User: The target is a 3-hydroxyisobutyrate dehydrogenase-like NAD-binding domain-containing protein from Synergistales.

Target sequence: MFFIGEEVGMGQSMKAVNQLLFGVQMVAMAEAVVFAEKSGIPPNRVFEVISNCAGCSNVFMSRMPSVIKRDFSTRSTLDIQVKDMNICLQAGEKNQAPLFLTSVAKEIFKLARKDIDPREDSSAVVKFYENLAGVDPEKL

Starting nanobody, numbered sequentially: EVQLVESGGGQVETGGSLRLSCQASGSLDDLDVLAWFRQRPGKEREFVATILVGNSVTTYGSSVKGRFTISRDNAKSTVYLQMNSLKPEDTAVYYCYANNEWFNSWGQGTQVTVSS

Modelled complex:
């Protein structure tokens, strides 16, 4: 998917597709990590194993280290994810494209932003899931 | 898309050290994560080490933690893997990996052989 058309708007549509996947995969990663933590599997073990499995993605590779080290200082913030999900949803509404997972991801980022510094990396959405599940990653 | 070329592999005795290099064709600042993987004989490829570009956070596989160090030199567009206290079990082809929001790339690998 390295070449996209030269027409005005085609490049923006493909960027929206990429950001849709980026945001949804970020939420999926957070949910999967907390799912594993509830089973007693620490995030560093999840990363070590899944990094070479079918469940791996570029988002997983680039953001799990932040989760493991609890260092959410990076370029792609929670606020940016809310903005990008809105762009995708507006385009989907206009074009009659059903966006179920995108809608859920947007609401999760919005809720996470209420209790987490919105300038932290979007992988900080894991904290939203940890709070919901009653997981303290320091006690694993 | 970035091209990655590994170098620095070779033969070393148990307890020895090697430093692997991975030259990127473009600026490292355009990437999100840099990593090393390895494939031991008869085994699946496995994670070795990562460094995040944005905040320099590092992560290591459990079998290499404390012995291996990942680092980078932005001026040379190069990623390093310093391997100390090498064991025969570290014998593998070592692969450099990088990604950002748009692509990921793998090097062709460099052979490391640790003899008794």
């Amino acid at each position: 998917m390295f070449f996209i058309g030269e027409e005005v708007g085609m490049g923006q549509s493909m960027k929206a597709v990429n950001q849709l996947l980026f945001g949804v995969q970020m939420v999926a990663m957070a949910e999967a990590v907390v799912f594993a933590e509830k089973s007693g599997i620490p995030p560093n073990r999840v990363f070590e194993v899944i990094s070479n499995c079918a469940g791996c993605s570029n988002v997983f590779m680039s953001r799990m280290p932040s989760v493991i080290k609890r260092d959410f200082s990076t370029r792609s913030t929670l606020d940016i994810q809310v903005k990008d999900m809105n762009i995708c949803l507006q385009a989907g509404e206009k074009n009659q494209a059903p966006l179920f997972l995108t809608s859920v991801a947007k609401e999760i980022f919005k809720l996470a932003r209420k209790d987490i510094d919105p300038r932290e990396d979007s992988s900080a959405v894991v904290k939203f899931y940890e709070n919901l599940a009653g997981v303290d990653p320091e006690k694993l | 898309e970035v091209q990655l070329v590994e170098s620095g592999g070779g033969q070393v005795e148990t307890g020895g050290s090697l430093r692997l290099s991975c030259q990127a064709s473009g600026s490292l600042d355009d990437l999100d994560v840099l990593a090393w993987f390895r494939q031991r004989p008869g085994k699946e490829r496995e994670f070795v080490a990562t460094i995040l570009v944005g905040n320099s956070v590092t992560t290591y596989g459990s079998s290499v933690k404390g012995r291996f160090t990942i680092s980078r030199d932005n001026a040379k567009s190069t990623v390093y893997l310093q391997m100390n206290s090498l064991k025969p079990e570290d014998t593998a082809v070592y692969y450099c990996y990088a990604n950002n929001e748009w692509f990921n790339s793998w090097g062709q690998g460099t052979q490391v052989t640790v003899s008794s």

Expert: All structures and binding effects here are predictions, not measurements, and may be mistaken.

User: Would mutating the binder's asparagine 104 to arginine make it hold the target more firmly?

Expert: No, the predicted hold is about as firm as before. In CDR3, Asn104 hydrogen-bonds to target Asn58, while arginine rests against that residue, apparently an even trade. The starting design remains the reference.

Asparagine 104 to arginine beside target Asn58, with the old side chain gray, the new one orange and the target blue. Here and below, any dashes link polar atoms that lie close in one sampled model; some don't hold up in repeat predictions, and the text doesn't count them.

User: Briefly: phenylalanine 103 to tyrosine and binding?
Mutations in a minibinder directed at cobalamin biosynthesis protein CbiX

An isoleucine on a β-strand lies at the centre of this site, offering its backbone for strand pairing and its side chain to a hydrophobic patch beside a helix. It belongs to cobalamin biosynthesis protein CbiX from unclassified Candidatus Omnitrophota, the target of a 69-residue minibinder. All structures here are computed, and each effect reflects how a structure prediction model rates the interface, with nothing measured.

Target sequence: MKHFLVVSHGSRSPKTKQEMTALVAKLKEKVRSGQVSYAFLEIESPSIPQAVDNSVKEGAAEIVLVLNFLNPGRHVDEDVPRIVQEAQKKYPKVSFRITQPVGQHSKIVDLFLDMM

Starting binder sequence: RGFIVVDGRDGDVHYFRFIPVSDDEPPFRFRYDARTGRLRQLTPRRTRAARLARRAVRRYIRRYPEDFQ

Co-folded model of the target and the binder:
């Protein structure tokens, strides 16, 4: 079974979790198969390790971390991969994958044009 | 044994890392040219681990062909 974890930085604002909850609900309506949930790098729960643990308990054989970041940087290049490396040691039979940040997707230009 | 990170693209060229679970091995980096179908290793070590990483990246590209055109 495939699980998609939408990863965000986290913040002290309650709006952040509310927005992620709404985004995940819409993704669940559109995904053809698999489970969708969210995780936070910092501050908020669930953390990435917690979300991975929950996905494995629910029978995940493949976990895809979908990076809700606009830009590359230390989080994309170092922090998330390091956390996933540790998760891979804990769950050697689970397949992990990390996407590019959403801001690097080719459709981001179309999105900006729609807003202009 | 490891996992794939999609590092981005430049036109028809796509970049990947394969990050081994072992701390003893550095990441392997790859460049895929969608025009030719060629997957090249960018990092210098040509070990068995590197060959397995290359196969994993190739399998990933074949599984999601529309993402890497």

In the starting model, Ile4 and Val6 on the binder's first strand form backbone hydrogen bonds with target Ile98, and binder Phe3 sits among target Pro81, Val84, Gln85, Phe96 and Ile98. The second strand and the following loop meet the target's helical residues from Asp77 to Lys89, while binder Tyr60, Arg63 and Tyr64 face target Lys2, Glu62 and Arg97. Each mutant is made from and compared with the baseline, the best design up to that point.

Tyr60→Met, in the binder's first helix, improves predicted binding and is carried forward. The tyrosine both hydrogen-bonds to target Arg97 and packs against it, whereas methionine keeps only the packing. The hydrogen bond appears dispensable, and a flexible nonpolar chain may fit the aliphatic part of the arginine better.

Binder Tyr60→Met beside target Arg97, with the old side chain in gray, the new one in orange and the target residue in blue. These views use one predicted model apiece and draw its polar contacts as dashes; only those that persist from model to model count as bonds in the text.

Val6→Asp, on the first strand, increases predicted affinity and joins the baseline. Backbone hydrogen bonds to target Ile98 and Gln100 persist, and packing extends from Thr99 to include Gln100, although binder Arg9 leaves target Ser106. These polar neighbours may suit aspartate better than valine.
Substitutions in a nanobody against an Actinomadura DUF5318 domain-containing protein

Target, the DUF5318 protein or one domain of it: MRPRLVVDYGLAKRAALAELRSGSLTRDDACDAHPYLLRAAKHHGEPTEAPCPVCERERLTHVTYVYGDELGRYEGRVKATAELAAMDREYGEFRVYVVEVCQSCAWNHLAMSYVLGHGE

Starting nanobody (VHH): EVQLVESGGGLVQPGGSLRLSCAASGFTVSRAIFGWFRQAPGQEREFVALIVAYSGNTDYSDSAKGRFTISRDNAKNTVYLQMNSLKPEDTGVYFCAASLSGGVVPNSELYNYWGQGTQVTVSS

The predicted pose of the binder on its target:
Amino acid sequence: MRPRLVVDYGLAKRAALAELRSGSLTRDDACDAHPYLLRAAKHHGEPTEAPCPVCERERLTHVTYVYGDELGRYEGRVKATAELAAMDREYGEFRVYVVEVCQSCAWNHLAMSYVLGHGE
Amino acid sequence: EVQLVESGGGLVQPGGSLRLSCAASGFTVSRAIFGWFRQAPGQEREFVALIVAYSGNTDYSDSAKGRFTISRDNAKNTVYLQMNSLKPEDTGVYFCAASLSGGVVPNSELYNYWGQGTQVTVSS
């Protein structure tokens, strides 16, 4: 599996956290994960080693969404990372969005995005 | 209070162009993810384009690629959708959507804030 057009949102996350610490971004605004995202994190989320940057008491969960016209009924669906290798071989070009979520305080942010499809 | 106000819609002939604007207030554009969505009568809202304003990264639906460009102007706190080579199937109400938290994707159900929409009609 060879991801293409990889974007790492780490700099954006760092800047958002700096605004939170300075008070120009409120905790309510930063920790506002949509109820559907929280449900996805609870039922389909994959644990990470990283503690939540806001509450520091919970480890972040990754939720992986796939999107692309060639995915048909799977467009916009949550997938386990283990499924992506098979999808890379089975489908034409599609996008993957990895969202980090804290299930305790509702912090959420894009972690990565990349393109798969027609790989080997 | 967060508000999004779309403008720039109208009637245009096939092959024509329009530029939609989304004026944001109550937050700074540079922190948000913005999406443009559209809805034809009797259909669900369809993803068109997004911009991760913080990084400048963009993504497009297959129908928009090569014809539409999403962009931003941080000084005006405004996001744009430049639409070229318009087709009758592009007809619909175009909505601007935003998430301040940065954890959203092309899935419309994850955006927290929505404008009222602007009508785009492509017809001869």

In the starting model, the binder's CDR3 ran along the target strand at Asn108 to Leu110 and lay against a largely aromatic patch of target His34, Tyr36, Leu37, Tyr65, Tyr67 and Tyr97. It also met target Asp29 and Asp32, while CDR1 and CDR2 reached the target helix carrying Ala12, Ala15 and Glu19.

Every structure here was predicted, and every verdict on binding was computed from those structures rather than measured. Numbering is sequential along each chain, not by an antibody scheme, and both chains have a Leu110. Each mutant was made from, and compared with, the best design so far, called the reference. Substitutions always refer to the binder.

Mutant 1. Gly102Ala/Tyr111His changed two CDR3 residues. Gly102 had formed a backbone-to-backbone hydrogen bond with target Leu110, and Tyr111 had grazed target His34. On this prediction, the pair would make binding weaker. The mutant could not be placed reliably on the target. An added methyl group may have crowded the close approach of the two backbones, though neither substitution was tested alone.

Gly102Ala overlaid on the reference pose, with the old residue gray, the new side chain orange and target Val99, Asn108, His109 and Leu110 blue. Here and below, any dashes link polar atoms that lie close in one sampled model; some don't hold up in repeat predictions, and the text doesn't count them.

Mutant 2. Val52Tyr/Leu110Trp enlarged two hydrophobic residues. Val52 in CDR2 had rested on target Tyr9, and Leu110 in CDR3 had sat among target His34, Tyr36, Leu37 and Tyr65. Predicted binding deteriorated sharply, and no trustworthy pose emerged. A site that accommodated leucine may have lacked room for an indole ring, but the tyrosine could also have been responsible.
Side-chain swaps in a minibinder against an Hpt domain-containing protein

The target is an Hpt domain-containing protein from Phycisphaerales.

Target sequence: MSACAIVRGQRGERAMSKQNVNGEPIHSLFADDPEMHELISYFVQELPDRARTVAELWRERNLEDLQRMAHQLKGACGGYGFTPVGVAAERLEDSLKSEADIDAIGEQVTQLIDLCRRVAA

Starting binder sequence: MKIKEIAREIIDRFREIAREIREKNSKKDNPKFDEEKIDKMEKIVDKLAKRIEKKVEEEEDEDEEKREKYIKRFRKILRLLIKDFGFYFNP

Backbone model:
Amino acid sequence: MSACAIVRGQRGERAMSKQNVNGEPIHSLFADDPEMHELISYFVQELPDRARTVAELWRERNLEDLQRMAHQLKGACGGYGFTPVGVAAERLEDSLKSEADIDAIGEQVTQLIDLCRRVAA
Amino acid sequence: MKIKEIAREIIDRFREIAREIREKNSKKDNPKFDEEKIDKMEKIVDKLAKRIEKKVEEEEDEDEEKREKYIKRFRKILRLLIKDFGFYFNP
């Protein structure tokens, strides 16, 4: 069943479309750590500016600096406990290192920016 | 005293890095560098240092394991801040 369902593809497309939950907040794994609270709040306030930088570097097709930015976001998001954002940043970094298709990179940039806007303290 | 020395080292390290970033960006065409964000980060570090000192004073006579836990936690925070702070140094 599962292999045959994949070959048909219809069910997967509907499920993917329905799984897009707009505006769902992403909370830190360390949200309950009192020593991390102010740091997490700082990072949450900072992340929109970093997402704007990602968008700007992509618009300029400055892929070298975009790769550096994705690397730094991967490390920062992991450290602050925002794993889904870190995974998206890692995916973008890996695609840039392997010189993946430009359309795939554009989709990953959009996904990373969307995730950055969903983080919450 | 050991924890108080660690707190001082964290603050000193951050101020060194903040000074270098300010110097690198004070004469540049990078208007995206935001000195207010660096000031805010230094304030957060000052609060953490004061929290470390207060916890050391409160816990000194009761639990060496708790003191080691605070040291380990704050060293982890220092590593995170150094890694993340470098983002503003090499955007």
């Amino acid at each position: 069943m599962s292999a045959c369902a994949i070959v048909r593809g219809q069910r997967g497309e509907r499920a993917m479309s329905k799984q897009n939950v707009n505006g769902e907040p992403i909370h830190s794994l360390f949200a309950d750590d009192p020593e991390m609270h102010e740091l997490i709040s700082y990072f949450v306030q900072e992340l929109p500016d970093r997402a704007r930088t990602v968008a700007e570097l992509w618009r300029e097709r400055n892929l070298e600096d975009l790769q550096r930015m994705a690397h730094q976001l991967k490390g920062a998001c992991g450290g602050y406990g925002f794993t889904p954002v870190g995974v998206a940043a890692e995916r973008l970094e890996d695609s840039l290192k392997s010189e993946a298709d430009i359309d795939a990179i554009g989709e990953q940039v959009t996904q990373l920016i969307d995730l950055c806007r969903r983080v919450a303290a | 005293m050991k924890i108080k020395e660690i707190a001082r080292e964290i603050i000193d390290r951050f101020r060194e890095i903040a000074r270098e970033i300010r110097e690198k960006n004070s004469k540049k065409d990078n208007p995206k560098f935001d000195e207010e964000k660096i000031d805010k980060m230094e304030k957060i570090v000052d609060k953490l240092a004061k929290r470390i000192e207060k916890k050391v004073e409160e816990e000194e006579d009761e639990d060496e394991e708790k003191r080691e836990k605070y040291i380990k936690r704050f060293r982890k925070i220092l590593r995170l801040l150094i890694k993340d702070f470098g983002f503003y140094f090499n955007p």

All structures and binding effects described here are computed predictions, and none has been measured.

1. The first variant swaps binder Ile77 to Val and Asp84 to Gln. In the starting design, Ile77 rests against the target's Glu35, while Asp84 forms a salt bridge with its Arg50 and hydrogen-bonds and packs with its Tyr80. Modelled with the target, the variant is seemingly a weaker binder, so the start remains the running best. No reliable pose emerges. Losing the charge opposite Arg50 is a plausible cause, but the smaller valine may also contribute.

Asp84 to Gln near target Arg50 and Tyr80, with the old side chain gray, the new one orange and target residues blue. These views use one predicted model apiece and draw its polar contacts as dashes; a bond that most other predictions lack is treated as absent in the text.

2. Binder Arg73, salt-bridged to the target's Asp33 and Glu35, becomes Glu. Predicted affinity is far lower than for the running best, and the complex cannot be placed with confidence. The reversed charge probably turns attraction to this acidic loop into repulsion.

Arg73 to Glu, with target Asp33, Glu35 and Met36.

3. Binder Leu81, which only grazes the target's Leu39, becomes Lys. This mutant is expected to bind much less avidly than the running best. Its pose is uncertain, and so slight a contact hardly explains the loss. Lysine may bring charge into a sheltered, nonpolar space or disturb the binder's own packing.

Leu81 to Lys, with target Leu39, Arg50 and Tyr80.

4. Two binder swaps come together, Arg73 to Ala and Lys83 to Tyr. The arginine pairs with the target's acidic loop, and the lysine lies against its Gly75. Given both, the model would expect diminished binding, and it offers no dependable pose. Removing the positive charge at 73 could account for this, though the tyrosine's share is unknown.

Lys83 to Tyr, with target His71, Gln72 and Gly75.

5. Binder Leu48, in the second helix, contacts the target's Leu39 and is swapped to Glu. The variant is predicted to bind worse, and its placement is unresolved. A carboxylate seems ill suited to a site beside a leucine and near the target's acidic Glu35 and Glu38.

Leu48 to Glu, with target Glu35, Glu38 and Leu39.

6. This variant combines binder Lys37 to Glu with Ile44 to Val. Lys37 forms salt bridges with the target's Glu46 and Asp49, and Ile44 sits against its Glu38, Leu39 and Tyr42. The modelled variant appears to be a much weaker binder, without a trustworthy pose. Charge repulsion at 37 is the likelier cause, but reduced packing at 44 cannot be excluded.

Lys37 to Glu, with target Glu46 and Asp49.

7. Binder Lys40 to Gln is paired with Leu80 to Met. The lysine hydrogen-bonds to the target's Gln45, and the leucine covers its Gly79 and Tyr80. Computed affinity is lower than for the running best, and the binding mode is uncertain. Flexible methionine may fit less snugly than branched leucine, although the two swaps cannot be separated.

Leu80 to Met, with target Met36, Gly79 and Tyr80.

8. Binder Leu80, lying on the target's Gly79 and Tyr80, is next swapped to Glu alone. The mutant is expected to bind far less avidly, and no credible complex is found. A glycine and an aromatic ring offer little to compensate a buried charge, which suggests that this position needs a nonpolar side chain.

——

# HOW TO COMPLETE THIS TASK
Copy out each line of the listing that contains the word "MSACAIVRGQRGERAMSKQNVNGEPIHSLFADDPEMHELISYFVQELPDRARTVAELWRERNLEDLQRMAHQLKGACGGYGFTPVGVAAERLEDSLKSEADIDAIGEQVTQLIDLCRRVAA".

# REPLY TO THE EXERCISE
Target sequence: MSACAIVRGQRGERAMSKQNVNGEPIHSLFADDPEMHELISYFVQELPDRARTVAELWRERNLEDLQRMAHQLKGACGGYGFTPVGVAAERLEDSLKSEADIDAIGEQVTQLIDLCRRVAA
Amino acid sequence: MSACAIVRGQRGERAMSKQNVNGEPIHSLFADDPEMHELISYFVQELPDRARTVAELWRERNLEDLQRMAHQLKGACGGYGFTPVGVAAERLEDSLKSEADIDAIGEQVTQLIDLCRRVAA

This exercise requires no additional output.